Nature is doing fine all around us...adapting to the changes we make to our environment.
Sometime in the 1990s I noticed some birds chirping and swarming around one of the bridges on our bottom road.
They looked like a swallow but were definitely NOT barn or tree swallows. After studying them for a few moments and then looking under the bridge it hit me - they were Cliff Swallows.
What in the world are they doing around here - there are no cliffs in this area and then it came to me...almost all of the bridges we have now are made of concrete and replaced the wooden beam bridges the county roads and the railroads always had.

So apparently these swallows have adapted to our modern bridges to use them as an excellent place to raise a colony.
For many years I noticed they were struggling with those darn English Sparrows. The enclosed mud nests are the perfect place and size hole for those invasive and aggressive sparrows to take over the nests.

So for many years the swallows moved from one concrete bridge to another. There are 3 in our bottom...
Then a few years later I noticed the swallows had moved to the East Street bridge by Willow Creek.
I was glad they continued to colonize in this area, but sad they weren't on our bottom road.

Then after only a year or two along Willow Creek they moved back to the bridges in our bottom, which I'm happy about because they are great at catching and feeding on flying insects.

I hadn't inspected their nests for about 5 years and was amazed when I saw how they have really taken over the outside concrete beam.
During prior years they made nests in a more hap-hazard way on the beams underneath and not all in a row.

I think they figured out there is safety in numbers by mostly nesting together as shown below.
Those darn English Sparrows, which are NOT native, but brought over by some of the Pioneers a long time ago, are not as much of a threat when the swallows colonize this way.
I also have an aggressive trapping process to catch and reduce the English Sparrow population on our farm.

I've been doing this to help the Bluebird and Tree Swallow trail I've been maintaining for around 40 years.

As I'm writing this article, I continue to reflect on the number of bird and other animal species we have now that did not exist here when I was a kid...including those darn deer that have really adapted to the changes we've made to Iowa's environment and have become very fruitful and multiply.

Bird species we have now but didn't see when I was a kid: Turkey Vultures, Kestrels, Cliff Swallows, Bald Eagles, Asian Doves, and several more I can't think of right now...

The colony has been growing over the years.

I would guess the reason why some nests have fallen off or broke apart is from the vibrations created by the heavy truck traffic...but for the most part the nests appear to be "hanging in there..."

Cliff Swallows swarming around me

I was concerned in May when the approaches to each bridge were repaired.
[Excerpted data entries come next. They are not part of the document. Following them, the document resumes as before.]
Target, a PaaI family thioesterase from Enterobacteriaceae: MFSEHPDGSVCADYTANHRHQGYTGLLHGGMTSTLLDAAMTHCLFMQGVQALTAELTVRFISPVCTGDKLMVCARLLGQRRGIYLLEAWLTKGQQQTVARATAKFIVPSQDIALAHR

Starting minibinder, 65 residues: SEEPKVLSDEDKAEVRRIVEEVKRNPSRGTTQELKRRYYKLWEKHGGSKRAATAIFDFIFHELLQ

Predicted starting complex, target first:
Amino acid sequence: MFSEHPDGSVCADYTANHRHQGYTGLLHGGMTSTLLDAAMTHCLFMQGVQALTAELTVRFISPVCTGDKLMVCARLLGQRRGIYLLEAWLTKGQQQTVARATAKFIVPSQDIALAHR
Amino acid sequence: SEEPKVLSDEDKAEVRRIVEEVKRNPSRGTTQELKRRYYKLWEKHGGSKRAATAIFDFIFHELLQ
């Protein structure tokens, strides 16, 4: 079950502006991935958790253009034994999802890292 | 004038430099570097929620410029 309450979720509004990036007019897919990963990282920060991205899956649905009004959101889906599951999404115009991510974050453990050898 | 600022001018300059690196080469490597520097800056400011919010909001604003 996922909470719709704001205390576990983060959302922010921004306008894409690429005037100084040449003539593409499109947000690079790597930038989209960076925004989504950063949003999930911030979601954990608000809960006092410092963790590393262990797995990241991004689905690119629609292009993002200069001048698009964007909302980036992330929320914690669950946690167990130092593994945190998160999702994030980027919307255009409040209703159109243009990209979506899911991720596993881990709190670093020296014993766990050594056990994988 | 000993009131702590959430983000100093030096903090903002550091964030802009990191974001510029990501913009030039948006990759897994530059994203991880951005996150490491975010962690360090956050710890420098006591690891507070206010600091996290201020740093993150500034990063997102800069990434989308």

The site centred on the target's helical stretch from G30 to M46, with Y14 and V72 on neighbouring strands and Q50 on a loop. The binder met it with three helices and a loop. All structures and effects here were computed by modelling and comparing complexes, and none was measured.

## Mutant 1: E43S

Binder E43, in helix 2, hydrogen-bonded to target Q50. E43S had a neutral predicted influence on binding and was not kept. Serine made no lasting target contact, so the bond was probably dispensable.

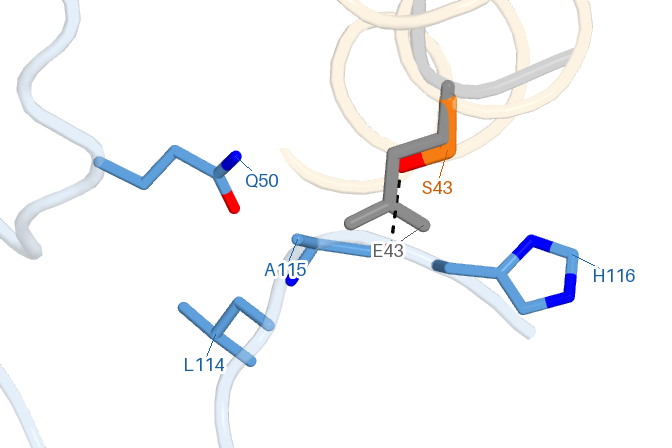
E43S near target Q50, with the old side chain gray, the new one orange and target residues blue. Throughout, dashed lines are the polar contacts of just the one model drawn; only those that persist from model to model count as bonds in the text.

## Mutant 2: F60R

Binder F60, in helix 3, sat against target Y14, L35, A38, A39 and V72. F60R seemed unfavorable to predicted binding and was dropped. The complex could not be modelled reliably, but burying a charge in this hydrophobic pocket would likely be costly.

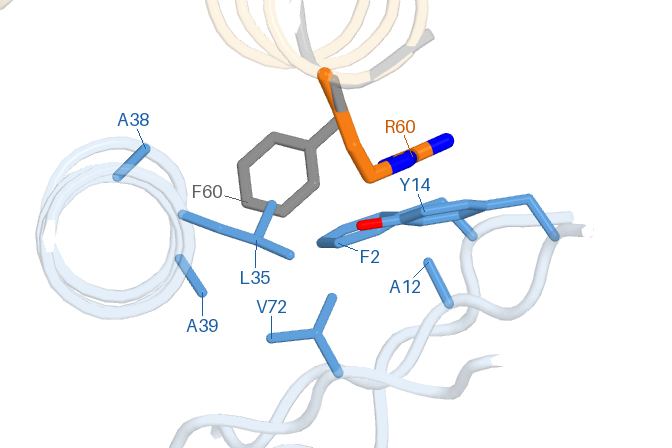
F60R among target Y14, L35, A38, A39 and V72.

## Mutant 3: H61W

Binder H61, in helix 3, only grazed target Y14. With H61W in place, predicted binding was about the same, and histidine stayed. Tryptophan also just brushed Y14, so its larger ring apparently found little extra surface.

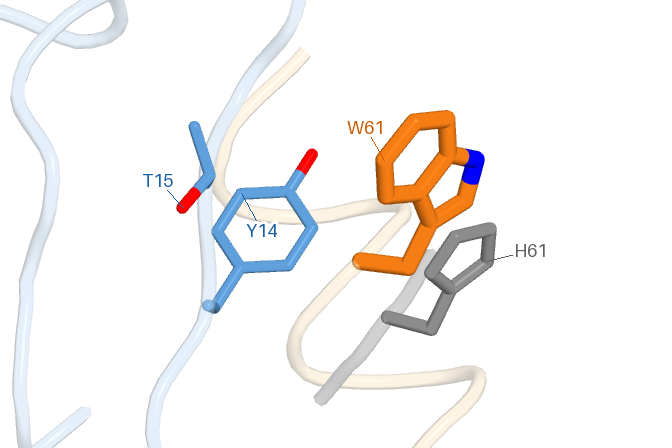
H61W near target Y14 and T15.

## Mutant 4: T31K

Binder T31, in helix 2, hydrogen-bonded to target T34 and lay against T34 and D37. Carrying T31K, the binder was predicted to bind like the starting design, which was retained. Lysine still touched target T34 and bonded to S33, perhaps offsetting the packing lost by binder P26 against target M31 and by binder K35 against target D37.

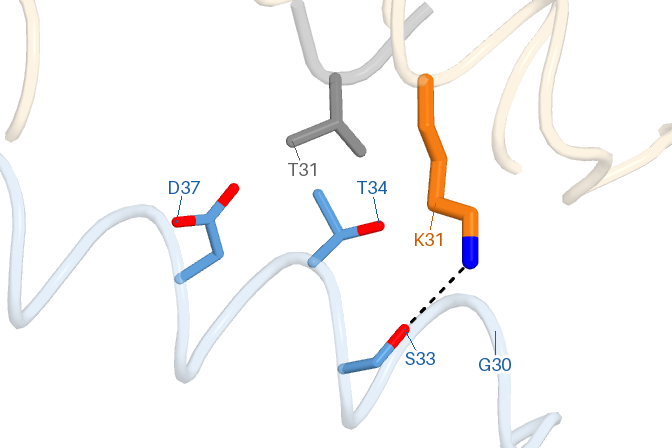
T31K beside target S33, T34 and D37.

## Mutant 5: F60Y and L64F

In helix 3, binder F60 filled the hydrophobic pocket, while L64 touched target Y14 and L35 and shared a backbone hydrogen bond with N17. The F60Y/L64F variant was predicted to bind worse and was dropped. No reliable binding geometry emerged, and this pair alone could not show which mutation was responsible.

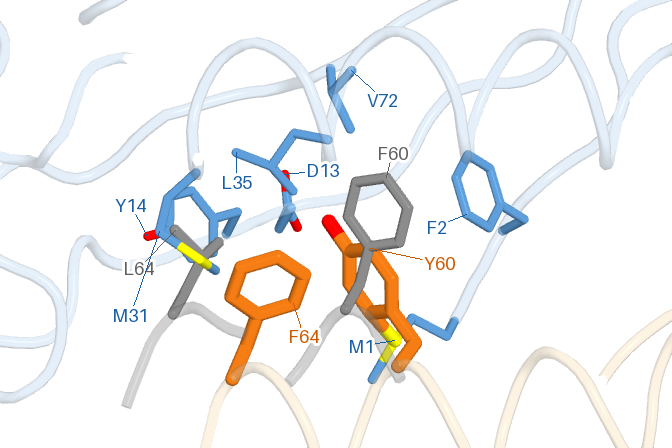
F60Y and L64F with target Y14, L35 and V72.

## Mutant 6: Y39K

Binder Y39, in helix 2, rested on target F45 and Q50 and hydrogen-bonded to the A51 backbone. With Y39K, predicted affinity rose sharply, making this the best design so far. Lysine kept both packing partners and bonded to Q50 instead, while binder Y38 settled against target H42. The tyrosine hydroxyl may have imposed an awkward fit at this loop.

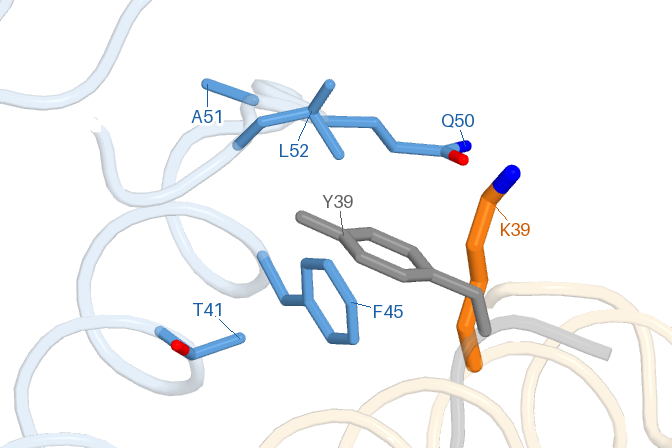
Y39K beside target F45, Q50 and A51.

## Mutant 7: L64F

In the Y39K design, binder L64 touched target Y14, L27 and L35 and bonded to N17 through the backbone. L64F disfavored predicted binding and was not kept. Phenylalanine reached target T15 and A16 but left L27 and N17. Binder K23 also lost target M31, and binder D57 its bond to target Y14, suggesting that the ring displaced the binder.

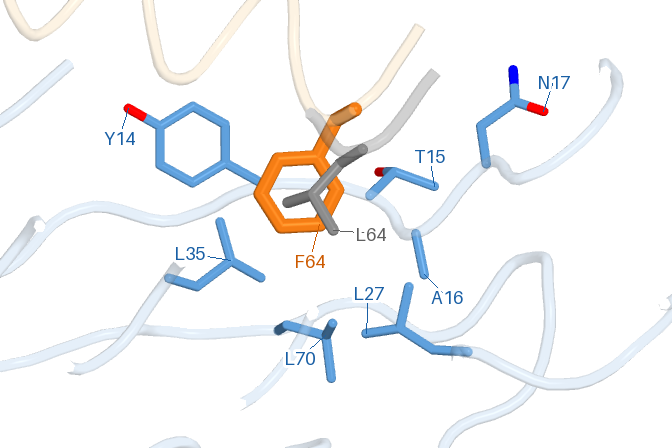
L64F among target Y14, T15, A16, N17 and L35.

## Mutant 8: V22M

The construction crew was using a large hydraulic hammer drill, concrete saws, and all kinds of noisy equipment...Would the swallows abandon the bridge was on my mind each day they worked - well these birds are very tolerant and accepting of we noisy humans and stayed with the bridge and defended their colony.

I don't think the swallows felt threatened by my presence, because they didn't attack me like some birds do when they perceive their nests are threatened, but they definitely were annoyed with me.